"""
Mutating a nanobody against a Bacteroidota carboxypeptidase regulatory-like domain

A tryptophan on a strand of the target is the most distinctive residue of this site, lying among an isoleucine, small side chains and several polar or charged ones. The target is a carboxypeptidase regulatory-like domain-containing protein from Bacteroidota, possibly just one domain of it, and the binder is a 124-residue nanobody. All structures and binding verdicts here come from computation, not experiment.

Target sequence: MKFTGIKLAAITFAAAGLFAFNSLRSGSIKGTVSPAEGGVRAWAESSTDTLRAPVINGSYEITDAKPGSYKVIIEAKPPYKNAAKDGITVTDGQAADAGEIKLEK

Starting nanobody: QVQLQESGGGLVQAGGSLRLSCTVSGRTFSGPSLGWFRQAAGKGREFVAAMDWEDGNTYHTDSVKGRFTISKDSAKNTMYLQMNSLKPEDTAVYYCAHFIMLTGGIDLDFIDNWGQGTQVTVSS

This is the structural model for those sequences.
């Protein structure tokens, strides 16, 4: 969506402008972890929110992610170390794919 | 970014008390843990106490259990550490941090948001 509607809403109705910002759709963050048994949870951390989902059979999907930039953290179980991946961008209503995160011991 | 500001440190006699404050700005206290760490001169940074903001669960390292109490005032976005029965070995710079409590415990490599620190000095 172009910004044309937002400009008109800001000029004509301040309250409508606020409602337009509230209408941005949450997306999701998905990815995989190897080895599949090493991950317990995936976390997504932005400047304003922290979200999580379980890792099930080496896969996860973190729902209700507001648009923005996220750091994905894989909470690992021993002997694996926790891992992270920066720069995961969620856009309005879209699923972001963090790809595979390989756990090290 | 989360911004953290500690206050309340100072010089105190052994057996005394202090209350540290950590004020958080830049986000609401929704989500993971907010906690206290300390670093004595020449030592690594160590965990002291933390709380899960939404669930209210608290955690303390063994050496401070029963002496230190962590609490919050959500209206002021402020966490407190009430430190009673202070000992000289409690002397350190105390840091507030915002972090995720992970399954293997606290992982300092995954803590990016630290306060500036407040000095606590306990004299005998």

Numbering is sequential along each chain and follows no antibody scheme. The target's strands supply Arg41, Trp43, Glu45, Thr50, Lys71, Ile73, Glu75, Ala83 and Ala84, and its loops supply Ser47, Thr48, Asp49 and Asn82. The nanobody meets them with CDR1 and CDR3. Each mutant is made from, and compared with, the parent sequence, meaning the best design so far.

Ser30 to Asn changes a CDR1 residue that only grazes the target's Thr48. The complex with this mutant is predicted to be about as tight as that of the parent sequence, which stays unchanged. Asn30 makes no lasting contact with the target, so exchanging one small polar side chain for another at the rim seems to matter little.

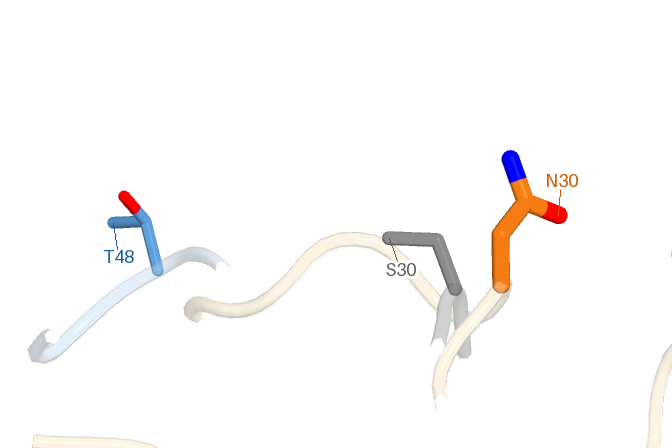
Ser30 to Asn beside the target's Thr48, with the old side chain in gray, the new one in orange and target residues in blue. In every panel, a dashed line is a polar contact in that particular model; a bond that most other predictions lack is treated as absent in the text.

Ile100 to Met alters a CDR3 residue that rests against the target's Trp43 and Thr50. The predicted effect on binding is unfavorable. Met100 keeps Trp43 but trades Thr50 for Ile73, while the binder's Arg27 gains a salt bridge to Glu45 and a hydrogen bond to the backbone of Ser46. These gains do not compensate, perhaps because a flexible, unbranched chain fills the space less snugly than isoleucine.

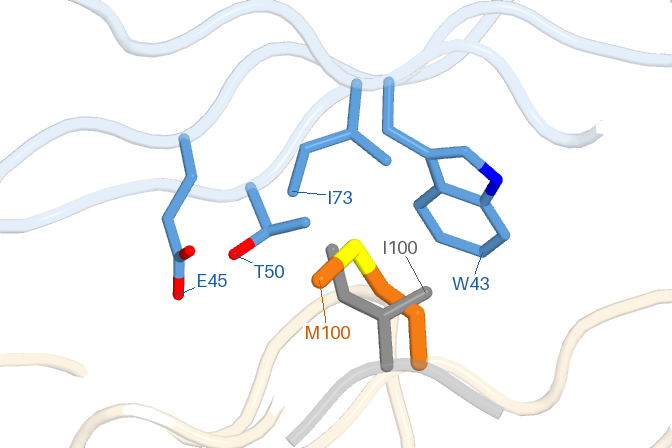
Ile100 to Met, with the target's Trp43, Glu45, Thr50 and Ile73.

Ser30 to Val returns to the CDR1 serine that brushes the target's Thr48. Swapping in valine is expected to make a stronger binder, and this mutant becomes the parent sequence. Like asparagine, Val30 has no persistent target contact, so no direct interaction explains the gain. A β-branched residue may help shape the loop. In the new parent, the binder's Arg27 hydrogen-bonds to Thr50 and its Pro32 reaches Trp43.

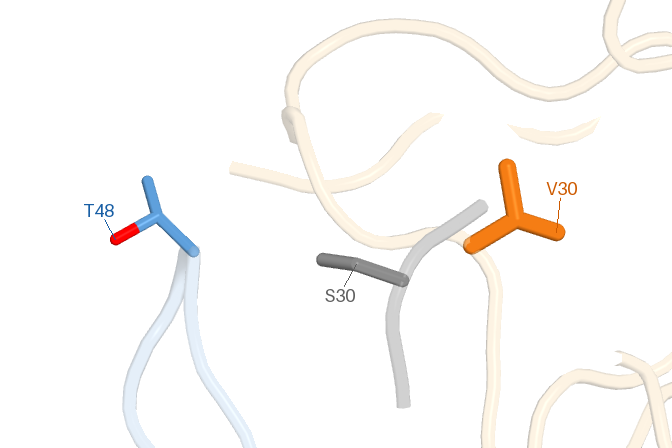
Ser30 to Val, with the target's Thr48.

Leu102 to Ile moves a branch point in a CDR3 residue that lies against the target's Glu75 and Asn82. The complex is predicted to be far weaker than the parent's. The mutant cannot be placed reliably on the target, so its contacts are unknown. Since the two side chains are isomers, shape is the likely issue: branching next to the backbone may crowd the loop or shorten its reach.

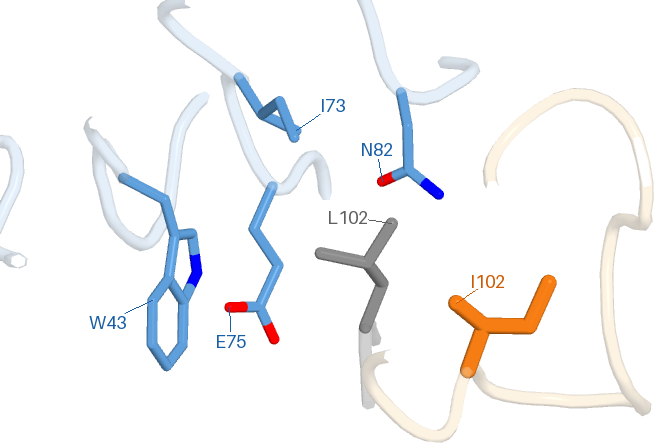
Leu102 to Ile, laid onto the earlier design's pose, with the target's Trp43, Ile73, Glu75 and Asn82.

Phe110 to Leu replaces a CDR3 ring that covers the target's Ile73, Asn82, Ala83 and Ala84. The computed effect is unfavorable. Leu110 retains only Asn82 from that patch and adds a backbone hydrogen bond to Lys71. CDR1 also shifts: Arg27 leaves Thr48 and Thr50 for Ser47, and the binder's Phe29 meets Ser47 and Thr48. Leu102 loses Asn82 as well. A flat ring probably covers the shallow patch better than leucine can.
"""
◆ WHAT TO WORK ON: Each record above must be retyped exactly, minus its pictures.

◆ RESPONSE AREA:
Mutating a nanobody against a Bacteroidota carboxypeptidase regulatory-like domain

A tryptophan on a strand of the target is the most distinctive residue of this site, lying among an isoleucine, small side chains and several polar or charged ones. The target is a carboxypeptidase regulatory-like domain-containing protein from Bacteroidota, possibly just one domain of it, and the binder is a 124-residue nanobody. All structures and binding verdicts here come from computation, not experiment.

Target sequence: MKFTGIKLAAITFAAAGLFAFNSLRSGSIKGTVSPAEGGVRAWAESSTDTLRAPVINGSYEITDAKPGSYKVIIEAKPPYKNAAKDGITVTDGQAADAGEIKLEK

Starting nanobody: QVQLQESGGGLVQAGGSLRLSCTVSGRTFSGPSLGWFRQAAGKGREFVAAMDWEDGNTYHTDSVKGRFTISKDSAKNTMYLQMNSLKPEDTAVYYCAHFIMLTGGIDLDFIDNWGQGTQVTVSS

This is the structural model for those sequences.
């Protein structure tokens, strides 16, 4: 969506402008972890929110992610170390794919 | 970014008390843990106490259990550490941090948001 509607809403109705910002759709963050048994949870951390989902059979999907930039953290179980991946961008209503995160011991 | 500001440190006699404050700005206290760490001169940074903001669960390292109490005032976005029965070995710079409590415990490599620190000095 172009910004044309937002400009008109800001000029004509301040309250409508606020409602337009509230209408941005949450997306999701998905990815995989190897080895599949090493991950317990995936976390997504932005400047304003922290979200999580379980890792099930080496896969996860973190729902209700507001648009923005996220750091994905894989909470690992021993002997694996926790891992992270920066720069995961969620856009309005879209699923972001963090790809595979390989756990090290 | 989360911004953290500690206050309340100072010089105190052994057996005394202090209350540290950590004020958080830049986000609401929704989500993971907010906690206290300390670093004595020449030592690594160590965990002291933390709380899960939404669930209210608290955690303390063994050496401070029963002496230190962590609490919050959500209206002021402020966490407190009430430190009673202070000992000289409690002397350190105390840091507030915002972090995720992970399954293997606290992982300092995954803590990016630290306060500036407040000095606590306990004299005998």

Numbering is sequential along each chain and follows no antibody scheme. The target's strands supply Arg41, Trp43, Glu45, Thr50, Lys71, Ile73, Glu75, Ala83 and Ala84, and its loops supply Ser47, Thr48, Asp49 and Asn82. The nanobody meets them with CDR1 and CDR3. Each mutant is made from, and compared with, the parent sequence, meaning the best design so far.

Ser30 to Asn changes a CDR1 residue that only grazes the target's Thr48. The complex with this mutant is predicted to be about as tight as that of the parent sequence, which stays unchanged. Asn30 makes no lasting contact with the target, so exchanging one small polar side chain for another at the rim seems to matter little.

Ser30 to Asn beside the target's Thr48, with the old side chain in gray, the new one in orange and target residues in blue. In every panel, a dashed line is a polar contact in that particular model; a bond that most other predictions lack is treated as absent in the text.

Ile100 to Met alters a CDR3 residue that rests against the target's Trp43 and Thr50. The predicted effect on binding is unfavorable. Met100 keeps Trp43 but trades Thr50 for Ile73, while the binder's Arg27 gains a salt bridge to Glu45 and a hydrogen bond to the backbone of Ser46. These gains do not compensate, perhaps because a flexible, unbranched chain fills the space less snugly than isoleucine.

Ile100 to Met, with the target's Trp43, Glu45, Thr50 and Ile73.

Ser30 to Val returns to the CDR1 serine that brushes the target's Thr48. Swapping in valine is expected to make a stronger binder, and this mutant becomes the parent sequence. Like asparagine, Val30 has no persistent target contact, so no direct interaction explains the gain. A β-branched residue may help shape the loop. In the new parent, the binder's Arg27 hydrogen-bonds to Thr50 and its Pro32 reaches Trp43.

Ser30 to Val, with the target's Thr48.

Leu102 to Ile moves a branch point in a CDR3 residue that lies against the target's Glu75 and Asn82. The complex is predicted to be far weaker than the parent's. The mutant cannot be placed reliably on the target, so its contacts are unknown. Since the two side chains are isomers, shape is the likely issue: branching next to the backbone may crowd the loop or shorten its reach.

Leu102 to Ile, laid onto the earlier design's pose, with the target's Trp43, Ile73, Glu75 and Asn82.

Phe110 to Leu replaces a CDR3 ring that covers the target's Ile73, Asn82, Ala83 and Ala84. The computed effect is unfavorable. Leu110 retains only Asn82 from that patch and adds a backbone hydrogen bond to Lys71. CDR1 also shifts: Arg27 leaves Thr48 and Thr50 for Ser47, and the binder's Phe29 meets Ser47 and Thr48. Leu102 loses Asn82 as well. A flat ring probably covers the shallow patch better than leucine can.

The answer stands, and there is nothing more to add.